National Restaurant Association’s hot trend predictions for 2018

  • Gourmet kids meals
  • Peruvian cuisine
  • house-made condiments

In 2018, American kids will be eating a wider range of foods and grown-ups will be swapping out cards for vegetables and eating heritage breeds of meat with uncommon herbs, according to chefs polled by the National Restaurant Association.
In it’s annual What’s Hot survey, the NRA asks members of the American Culinary Federation to rank a long list of items as either a “hot trend,” “yesterday’s news” or “perennial favorites.”
New cuts of meat ranked in first place, same as last year, followed by house-made condiments, which leapt five places to second. Street-food-inspired dishes, ethnic-inspired breakfast items and sustainable seafood rounded out the top five.
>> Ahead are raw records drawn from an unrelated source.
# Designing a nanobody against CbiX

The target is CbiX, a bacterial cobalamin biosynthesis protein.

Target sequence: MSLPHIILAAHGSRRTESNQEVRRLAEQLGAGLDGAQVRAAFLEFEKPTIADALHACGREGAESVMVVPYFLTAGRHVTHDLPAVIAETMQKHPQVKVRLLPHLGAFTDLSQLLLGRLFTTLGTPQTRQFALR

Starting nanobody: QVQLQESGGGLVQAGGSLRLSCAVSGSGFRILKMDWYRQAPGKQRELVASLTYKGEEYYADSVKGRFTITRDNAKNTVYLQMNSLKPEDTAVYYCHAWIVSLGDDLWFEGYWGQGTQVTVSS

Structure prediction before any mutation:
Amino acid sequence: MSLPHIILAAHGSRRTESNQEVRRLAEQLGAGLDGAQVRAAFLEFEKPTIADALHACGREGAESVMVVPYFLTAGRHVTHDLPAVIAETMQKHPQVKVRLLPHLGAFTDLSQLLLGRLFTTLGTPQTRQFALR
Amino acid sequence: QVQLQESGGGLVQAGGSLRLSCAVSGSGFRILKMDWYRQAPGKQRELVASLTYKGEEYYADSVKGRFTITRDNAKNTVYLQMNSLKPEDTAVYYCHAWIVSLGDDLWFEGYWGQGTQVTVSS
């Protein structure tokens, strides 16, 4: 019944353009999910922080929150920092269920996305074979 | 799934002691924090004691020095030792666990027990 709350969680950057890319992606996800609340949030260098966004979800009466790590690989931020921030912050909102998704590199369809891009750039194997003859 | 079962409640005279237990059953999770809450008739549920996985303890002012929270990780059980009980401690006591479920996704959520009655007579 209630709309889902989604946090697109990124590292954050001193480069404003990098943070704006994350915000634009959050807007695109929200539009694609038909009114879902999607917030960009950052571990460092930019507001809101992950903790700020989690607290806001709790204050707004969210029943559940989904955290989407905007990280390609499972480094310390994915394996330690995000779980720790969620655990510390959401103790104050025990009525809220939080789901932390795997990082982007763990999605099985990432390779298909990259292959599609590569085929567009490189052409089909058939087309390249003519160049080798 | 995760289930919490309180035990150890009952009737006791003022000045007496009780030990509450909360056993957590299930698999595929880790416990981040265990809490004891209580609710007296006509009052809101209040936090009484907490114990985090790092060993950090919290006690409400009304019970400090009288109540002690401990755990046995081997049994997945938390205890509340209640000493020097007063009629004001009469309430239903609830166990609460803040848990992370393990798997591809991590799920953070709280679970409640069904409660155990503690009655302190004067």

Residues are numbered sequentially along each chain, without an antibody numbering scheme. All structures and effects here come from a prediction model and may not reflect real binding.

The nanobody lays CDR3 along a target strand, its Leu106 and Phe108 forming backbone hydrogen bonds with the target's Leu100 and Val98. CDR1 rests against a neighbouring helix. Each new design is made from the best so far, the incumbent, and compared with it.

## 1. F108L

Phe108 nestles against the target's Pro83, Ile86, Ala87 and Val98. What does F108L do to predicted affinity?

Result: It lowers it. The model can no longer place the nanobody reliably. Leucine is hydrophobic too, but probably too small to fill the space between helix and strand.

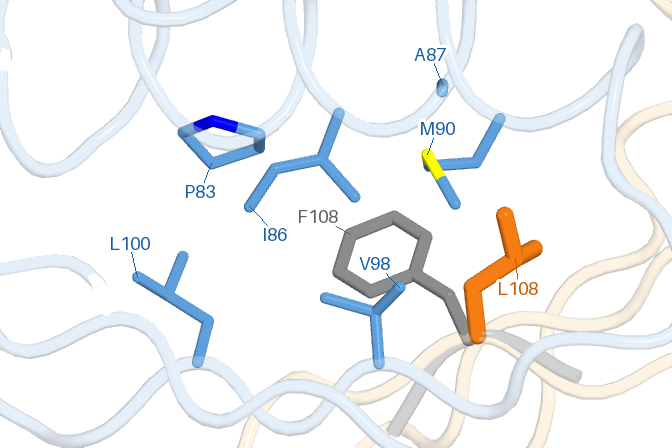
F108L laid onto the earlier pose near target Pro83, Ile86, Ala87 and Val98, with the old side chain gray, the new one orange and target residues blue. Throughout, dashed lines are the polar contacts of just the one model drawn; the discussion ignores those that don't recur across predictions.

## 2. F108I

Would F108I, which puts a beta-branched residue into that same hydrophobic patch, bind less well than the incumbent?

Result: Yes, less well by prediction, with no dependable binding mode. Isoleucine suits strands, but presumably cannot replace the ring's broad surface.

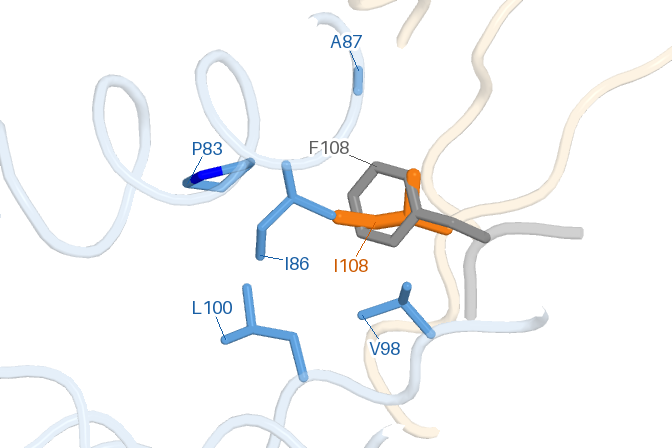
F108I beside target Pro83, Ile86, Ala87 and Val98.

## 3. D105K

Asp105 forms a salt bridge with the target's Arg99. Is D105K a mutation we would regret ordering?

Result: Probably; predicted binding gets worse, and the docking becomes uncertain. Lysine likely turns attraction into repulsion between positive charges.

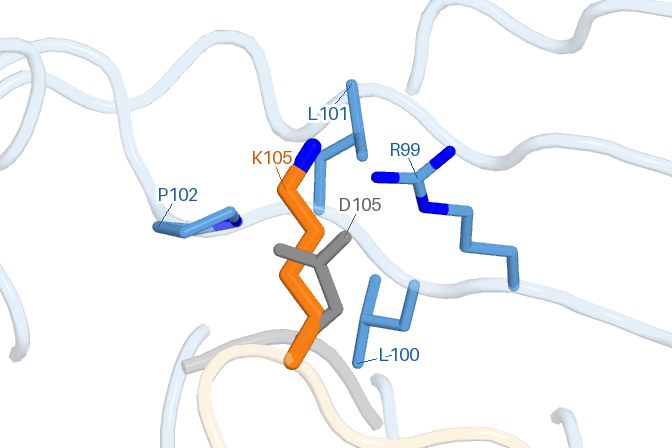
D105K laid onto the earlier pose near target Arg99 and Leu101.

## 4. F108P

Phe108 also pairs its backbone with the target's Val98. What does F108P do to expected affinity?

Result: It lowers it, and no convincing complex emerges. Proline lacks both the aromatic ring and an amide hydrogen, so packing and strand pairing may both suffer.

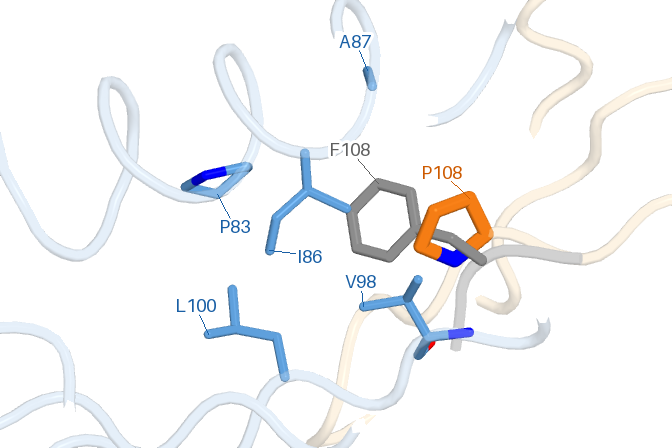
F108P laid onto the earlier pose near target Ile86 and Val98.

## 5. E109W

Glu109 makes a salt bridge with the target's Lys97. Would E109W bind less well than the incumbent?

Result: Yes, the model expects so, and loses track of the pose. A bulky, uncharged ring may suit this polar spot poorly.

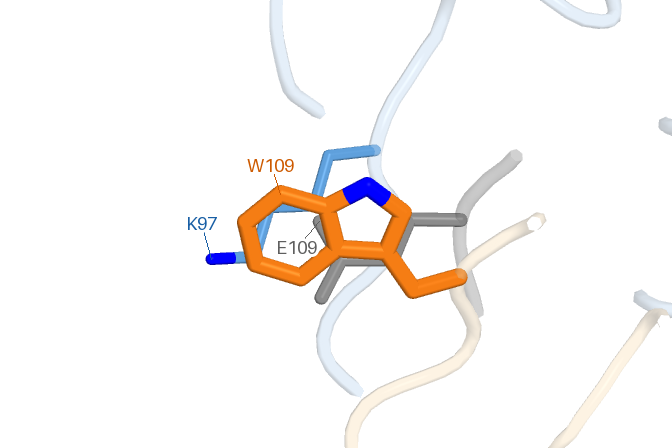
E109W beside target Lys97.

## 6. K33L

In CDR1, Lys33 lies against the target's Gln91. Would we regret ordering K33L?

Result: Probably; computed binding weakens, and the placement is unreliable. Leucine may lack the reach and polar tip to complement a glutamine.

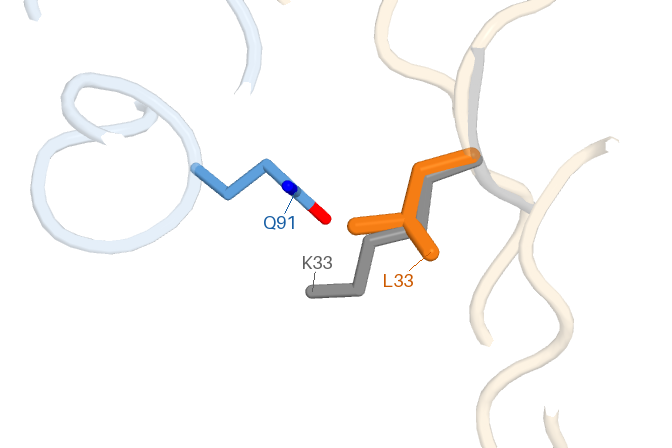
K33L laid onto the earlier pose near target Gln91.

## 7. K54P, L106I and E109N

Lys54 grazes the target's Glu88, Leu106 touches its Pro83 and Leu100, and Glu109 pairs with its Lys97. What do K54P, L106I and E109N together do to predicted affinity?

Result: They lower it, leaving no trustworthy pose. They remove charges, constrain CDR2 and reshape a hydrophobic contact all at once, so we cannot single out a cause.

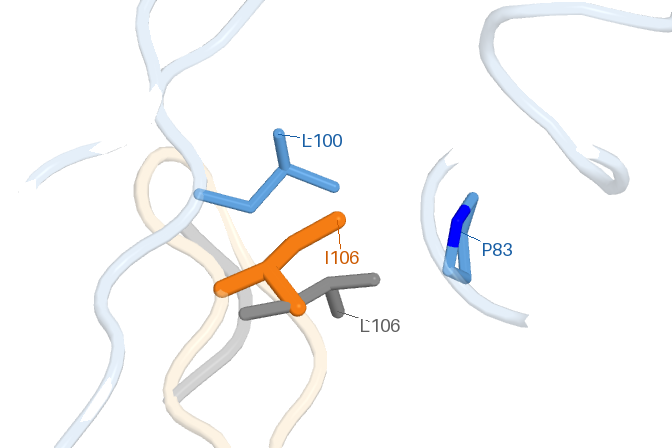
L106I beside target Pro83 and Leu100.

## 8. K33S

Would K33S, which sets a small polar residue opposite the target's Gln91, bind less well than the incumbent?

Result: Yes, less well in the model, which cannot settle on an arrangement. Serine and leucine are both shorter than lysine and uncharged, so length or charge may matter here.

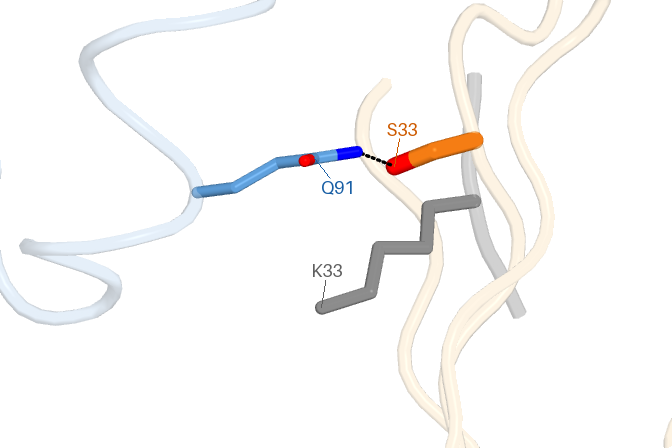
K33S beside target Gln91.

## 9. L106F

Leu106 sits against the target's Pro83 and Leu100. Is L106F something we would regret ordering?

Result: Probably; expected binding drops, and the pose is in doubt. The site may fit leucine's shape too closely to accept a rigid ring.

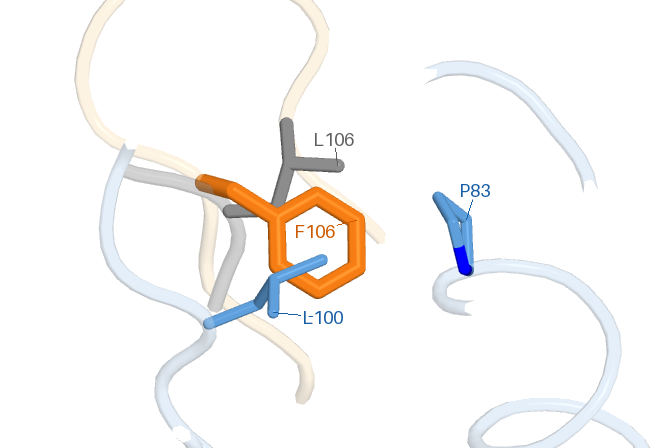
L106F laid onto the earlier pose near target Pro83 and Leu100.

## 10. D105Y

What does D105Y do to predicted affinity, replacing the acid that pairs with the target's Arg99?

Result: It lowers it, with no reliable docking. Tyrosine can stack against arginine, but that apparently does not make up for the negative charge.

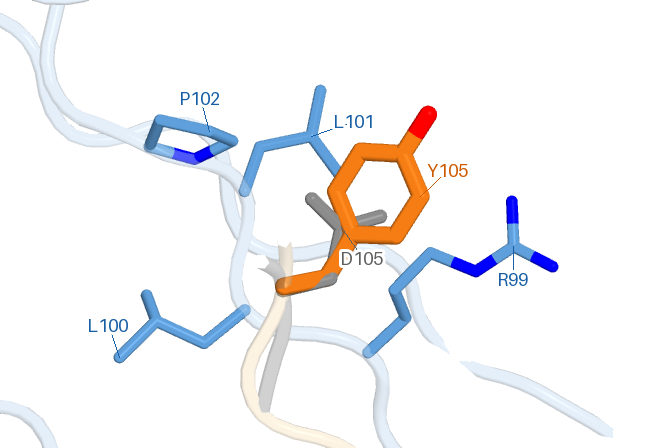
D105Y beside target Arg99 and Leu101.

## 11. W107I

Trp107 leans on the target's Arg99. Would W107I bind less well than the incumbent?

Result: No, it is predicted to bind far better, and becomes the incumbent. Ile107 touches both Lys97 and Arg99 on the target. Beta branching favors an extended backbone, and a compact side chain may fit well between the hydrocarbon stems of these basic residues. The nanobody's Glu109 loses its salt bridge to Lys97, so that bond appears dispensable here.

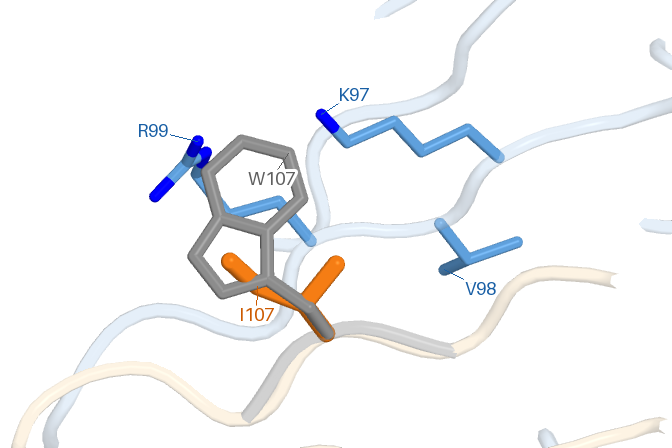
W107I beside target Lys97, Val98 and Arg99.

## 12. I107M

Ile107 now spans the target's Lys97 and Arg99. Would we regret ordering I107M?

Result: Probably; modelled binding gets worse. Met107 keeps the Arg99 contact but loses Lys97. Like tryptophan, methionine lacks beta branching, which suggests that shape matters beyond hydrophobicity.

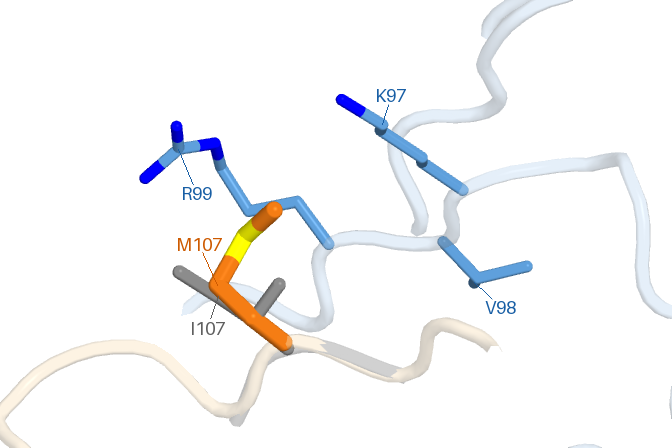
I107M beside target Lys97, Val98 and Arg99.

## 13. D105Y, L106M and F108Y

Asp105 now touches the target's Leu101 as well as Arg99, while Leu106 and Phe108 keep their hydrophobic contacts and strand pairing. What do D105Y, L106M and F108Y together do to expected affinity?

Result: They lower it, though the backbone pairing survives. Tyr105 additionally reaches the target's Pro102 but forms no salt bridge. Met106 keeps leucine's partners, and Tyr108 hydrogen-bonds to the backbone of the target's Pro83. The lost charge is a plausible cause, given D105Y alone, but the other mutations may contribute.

They all scored in the top six last year, with ethnic-inspired breakfast jumping up two spots to fourth.
Healthful kids’ meals fell three places to sixth, but gourmet items in kids’ meals moved up two spots to 18th and ethnic-inspired kids’ dishes joined the top 20 trends for the first time to 16th place.
Other newcomers are vegetable carb substitutes (think riced cauliflower and parsnip puree), uncommon herbs (ingredients such as yarrow and stinging nettle), Peruvian cuisine, heritage breed meats, Thai rolled ice cream (ice cream base poured on a super-chilled “anti griddle”, frozen and rolled into a tight cylinder), doughnuts with nontraditional filling and ethnic condiments (such as Sriracha, gochujang and chimichurri).
Doughnuts filled with nontraditional filling is the fastest-growing trend. More chefs voted for it this year compared to last year than any other trend. It was followed by ethnic-inspired kids’ dishes, farm/estate-branded items, heritage breed meats and Peruvian cuisine.
In terms of nonalcoholic beverages, the hottest trend was house-made or artisanal soft drinks. Of the 700 chefs surveyed, 56 percent said it was hot. Cold brew coffee, gourmet lemonade and locally roasted/house-roasted coffee got 55 percent of votes. They were followed by specialty tea (hot or iced), mocktails and kombucha.